Tamerlan Tsarnaev and his younger brother, Dzhokhar, are accused of last year’s Boston Marathon bombings. Tamerlan was killed in a shootout with police in a Boston suburb days after the bombings, and Dzhokhar is awaiting trial on terrorism and murder charges.

The FBI agent, in his defense, said not enough derogatory information was uncovered to necessitate a visit to Tsarnaev’s mosque and interviews with his former girlfriend and wife. He said his investigation was the least intrusive and in accordance with FBI protocol. The inspector general agreed.

But when the inspector general asked why the agent asked the relevant questions during his interview of Tsarnaev and his parents, the agent simply said he didn’t know.

Tsarnaev had been arrested for slapping a girlfriend and thrown out of his local mosque several times for getting into shouting matches with preachers because they encouraged worshippers to celebrate American holidays, according to a congressional report released last week. He apparently became self-radicalized in 2011 while he was living in a Boston suburb.

Given the information the FBI had at the time, it’s impossible to know whether additional investigative steps would have changed the outcome of the bombing plot, the report concludes.
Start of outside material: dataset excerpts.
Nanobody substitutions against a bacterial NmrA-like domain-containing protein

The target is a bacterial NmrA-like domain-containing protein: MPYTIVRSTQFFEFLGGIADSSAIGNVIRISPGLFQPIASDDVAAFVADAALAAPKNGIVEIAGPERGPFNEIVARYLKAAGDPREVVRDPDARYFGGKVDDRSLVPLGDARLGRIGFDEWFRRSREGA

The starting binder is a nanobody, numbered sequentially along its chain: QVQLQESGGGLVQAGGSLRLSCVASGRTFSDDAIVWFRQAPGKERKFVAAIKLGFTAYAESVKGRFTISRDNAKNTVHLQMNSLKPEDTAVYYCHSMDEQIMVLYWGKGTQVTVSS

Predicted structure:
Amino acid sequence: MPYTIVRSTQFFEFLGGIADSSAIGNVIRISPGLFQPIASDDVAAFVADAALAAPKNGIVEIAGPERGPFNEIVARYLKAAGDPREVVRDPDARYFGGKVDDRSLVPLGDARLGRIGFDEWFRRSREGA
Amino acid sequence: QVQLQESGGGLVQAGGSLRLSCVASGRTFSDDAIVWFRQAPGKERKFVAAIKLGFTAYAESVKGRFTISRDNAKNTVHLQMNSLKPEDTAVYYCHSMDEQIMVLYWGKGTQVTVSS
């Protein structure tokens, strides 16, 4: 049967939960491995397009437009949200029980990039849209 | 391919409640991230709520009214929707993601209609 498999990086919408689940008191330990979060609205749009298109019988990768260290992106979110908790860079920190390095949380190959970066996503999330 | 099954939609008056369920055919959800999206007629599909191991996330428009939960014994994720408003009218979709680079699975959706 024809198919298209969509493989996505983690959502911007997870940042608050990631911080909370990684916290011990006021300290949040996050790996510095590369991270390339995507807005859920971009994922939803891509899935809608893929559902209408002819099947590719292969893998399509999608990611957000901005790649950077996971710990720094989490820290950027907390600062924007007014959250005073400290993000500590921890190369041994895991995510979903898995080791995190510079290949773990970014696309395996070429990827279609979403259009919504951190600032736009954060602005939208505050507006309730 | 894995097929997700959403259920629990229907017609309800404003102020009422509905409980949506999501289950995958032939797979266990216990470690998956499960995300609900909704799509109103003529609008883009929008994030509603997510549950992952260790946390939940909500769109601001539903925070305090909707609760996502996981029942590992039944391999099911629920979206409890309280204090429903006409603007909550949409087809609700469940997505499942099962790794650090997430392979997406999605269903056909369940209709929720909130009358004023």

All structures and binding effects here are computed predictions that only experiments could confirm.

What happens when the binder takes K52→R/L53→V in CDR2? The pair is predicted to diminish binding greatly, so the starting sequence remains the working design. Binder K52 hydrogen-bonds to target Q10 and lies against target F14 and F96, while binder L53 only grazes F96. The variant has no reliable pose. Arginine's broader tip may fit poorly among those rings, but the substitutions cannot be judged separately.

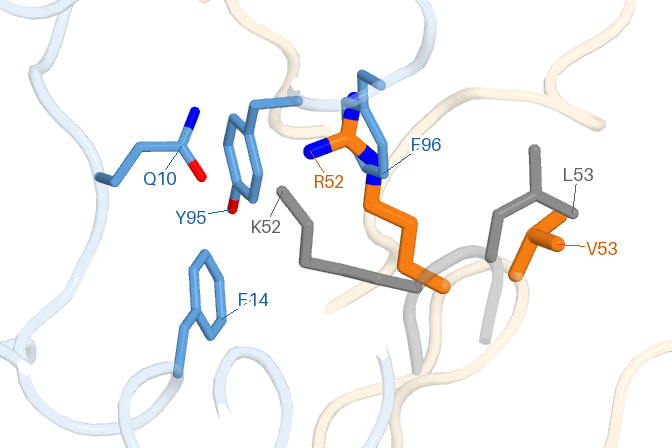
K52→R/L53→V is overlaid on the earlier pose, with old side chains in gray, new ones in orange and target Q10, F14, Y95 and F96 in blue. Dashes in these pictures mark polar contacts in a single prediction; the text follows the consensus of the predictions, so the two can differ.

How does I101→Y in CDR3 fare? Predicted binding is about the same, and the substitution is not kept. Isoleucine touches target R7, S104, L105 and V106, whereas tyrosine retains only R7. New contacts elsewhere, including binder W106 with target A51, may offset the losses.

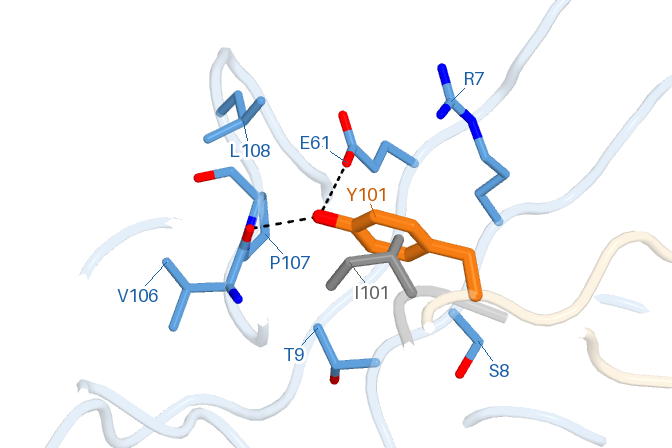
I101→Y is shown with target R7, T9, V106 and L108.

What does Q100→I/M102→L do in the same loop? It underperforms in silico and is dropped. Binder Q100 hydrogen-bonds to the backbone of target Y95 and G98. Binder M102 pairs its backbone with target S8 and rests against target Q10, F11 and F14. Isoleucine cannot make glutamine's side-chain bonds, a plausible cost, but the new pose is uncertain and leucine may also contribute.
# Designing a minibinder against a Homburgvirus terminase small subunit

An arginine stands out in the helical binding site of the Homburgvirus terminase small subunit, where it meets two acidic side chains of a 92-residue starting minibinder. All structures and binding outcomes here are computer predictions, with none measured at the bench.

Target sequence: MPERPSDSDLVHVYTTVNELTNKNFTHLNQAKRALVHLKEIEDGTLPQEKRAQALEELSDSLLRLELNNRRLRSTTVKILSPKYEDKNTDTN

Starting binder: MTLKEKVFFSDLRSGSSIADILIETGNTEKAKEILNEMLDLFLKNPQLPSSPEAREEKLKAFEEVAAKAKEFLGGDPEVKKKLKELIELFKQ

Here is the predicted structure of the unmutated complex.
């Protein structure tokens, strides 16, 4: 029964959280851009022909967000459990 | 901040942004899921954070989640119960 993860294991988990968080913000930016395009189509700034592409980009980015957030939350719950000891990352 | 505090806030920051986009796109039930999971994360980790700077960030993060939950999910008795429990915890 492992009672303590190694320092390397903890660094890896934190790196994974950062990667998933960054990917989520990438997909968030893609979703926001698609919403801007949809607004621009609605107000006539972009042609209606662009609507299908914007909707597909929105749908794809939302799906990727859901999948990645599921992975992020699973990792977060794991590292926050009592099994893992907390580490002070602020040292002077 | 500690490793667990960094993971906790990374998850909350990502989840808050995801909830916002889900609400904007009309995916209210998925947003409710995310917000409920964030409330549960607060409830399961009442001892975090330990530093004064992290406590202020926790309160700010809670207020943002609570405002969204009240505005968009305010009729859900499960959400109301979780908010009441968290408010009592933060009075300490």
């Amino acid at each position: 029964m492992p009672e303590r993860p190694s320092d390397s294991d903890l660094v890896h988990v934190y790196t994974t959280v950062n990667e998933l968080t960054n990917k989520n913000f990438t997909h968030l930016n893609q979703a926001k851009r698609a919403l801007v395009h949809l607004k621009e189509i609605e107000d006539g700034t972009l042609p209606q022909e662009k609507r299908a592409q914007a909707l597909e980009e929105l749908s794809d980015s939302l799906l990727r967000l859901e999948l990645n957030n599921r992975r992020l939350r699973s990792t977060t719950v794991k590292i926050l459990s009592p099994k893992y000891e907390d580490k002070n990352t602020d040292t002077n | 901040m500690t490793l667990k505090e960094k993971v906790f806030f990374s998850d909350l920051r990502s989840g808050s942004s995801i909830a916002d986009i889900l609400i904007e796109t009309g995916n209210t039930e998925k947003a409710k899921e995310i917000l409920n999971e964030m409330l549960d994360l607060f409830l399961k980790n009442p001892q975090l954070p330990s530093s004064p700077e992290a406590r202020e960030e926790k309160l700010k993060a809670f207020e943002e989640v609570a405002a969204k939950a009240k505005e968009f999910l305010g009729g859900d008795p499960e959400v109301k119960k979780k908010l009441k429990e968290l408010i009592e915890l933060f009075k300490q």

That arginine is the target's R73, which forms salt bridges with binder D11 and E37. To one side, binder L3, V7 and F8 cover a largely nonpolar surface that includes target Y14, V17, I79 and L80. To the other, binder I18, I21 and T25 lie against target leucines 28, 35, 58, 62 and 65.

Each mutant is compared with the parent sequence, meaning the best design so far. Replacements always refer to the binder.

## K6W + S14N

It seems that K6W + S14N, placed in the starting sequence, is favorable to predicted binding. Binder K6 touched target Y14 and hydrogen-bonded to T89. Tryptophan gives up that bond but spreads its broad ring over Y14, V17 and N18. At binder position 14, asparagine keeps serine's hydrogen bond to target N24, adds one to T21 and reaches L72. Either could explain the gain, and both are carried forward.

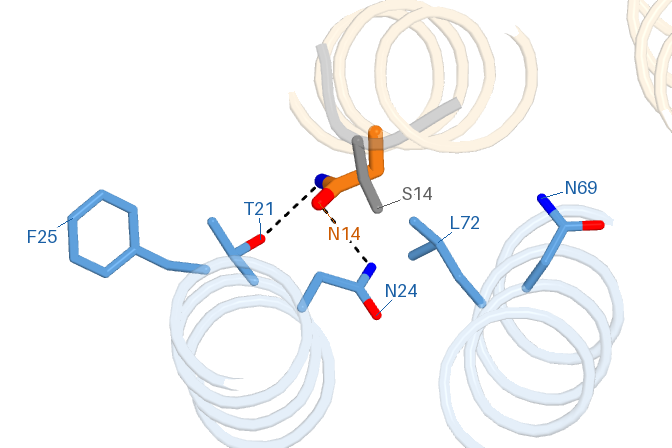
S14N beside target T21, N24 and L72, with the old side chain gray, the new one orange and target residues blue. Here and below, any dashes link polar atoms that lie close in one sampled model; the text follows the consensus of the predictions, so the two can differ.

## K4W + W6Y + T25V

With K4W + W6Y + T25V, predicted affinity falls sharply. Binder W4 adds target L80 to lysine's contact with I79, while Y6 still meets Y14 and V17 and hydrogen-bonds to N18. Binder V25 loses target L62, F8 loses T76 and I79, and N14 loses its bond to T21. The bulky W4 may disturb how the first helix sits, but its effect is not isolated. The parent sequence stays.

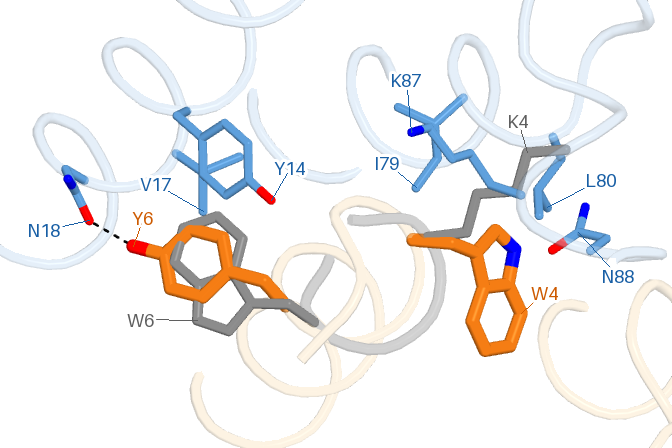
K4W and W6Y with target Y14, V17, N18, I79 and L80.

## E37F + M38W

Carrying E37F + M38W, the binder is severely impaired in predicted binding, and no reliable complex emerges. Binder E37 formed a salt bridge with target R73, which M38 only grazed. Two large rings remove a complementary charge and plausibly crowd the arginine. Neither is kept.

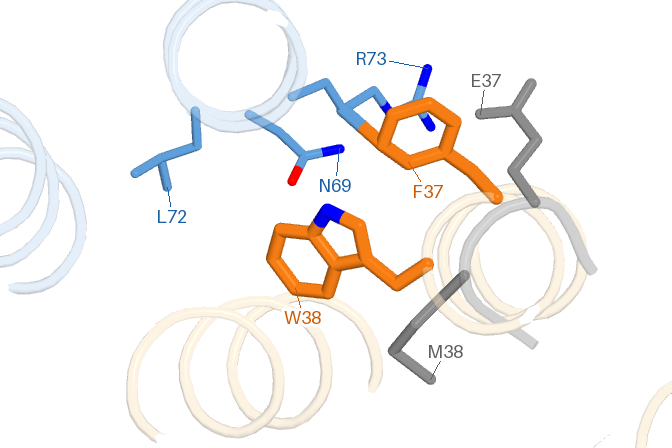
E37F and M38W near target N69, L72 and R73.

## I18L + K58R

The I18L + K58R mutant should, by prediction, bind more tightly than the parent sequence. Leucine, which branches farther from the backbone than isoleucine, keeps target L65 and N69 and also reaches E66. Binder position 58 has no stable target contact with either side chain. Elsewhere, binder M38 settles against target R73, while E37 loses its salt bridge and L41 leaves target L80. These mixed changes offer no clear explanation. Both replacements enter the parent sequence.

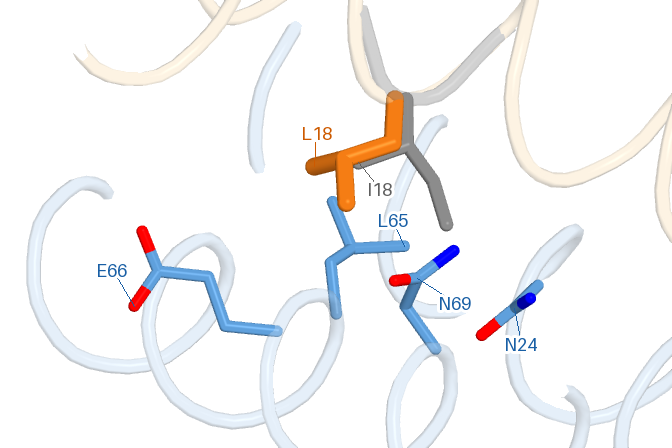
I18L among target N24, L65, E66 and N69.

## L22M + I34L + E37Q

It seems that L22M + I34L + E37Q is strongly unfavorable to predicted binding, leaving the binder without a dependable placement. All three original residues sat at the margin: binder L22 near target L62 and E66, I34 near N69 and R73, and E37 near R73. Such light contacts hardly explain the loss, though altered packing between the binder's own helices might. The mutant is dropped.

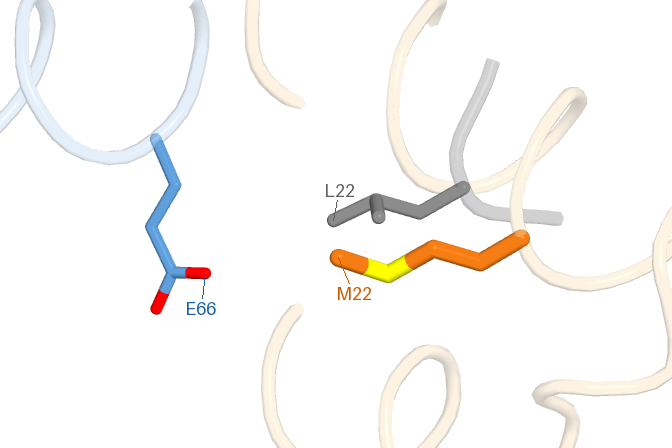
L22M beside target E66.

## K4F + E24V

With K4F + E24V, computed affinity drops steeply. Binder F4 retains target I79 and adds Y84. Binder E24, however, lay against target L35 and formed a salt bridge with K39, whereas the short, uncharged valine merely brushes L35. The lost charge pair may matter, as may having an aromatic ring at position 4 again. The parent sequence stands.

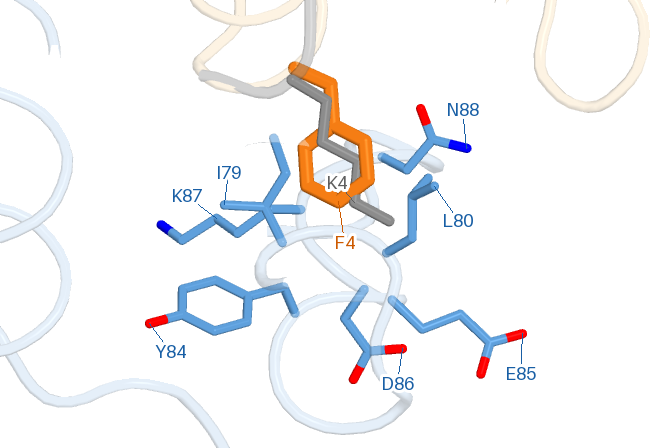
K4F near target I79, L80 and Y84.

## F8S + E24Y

The inspector general “determined that the additional database searches would not have revealed any information that was not already known to the Agent conducting the assessment. In addition, the DOJ OIG found that it is impossible to know what the former girlfriend and wife would have told the FBI in 2011 before the Boston Marathon bombings and while Tamerlan Tsarnaev was still alive,” the report states. “Therefore, it cannot be known whether these additional interviews would have yielded additional information relevant to [Russia‘s] FSB lead information.”